** Materials provided follows **

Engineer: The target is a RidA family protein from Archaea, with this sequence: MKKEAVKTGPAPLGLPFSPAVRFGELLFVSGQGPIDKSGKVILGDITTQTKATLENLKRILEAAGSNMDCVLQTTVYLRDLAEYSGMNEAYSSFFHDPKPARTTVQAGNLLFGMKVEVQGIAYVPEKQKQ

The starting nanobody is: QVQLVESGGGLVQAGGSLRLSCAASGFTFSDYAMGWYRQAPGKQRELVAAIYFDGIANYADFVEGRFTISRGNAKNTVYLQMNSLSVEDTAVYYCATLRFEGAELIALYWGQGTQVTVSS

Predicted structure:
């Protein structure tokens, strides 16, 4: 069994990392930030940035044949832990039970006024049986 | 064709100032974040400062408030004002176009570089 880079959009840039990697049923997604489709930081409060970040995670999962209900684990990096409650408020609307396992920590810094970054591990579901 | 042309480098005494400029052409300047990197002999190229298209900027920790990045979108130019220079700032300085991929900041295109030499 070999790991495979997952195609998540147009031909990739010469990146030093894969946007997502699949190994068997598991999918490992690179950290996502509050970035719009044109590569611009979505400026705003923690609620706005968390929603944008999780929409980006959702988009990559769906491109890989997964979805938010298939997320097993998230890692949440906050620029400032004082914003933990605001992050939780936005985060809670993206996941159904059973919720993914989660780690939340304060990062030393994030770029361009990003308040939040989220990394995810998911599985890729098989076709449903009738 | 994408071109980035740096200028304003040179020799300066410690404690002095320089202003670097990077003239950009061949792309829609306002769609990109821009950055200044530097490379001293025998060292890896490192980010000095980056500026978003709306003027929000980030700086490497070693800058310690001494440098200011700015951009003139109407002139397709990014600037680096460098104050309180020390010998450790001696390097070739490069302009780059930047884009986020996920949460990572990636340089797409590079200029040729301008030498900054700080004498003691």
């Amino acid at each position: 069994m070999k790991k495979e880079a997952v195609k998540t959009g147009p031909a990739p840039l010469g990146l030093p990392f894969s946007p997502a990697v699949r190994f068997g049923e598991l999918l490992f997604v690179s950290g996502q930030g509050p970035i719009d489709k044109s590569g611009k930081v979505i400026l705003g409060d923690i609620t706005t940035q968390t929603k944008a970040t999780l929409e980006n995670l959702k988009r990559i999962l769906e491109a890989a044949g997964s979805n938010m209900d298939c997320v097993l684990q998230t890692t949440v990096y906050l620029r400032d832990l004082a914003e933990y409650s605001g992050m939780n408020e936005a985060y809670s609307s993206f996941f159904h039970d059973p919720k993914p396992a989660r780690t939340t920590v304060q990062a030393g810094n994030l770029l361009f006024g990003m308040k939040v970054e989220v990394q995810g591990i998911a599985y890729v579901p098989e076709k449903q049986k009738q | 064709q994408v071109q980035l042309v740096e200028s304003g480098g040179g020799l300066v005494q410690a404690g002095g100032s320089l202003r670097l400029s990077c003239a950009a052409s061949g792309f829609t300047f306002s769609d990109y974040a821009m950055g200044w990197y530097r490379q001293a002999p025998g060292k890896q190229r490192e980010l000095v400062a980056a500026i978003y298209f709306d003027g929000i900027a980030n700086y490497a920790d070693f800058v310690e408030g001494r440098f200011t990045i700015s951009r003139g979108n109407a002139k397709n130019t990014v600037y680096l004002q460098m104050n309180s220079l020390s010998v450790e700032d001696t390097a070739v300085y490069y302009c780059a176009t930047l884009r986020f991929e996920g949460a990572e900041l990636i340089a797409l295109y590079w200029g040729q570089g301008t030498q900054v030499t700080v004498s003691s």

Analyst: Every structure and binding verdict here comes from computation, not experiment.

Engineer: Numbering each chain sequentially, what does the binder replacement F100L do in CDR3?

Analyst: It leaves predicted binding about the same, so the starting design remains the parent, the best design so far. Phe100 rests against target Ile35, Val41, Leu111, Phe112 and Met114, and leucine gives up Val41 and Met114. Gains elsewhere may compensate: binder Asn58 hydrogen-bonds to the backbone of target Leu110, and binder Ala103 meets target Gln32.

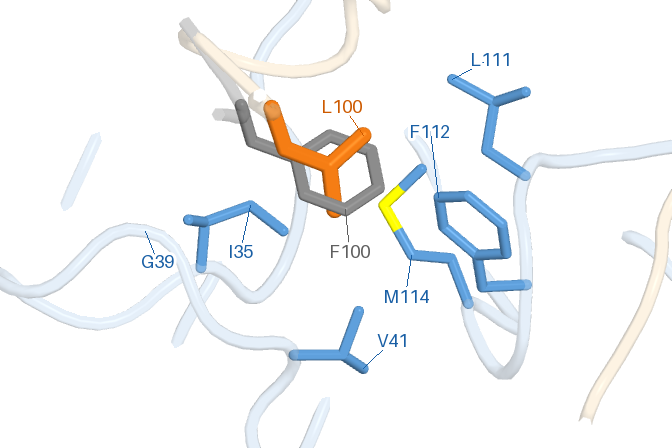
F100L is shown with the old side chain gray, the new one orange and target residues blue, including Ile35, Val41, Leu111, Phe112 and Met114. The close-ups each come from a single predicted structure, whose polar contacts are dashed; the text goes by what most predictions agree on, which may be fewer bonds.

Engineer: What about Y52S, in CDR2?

** End of Materials provided **

■ **What needs to be done**
Wherever the string "from" appears in the entries above, return the line it appears on.

■ **The completed task**
Engineer: The target is a RidA family protein from Archaea, with this sequence: MKKEAVKTGPAPLGLPFSPAVRFGELLFVSGQGPIDKSGKVILGDITTQTKATLENLKRILEAAGSNMDCVLQTTVYLRDLAEYSGMNEAYSSFFHDPKPARTTVQAGNLLFGMKVEVQGIAYVPEKQKQ
Analyst: Every structure and binding verdict here comes from computation, not experiment.
F100L is shown with the old side chain gray, the new one orange and target residues blue, including Ile35, Val41, Leu111, Phe112 and Met114. The close-ups each come from a single predicted structure, whose polar contacts are dashed; the text goes by what most predictions agree on, which may be fewer bonds.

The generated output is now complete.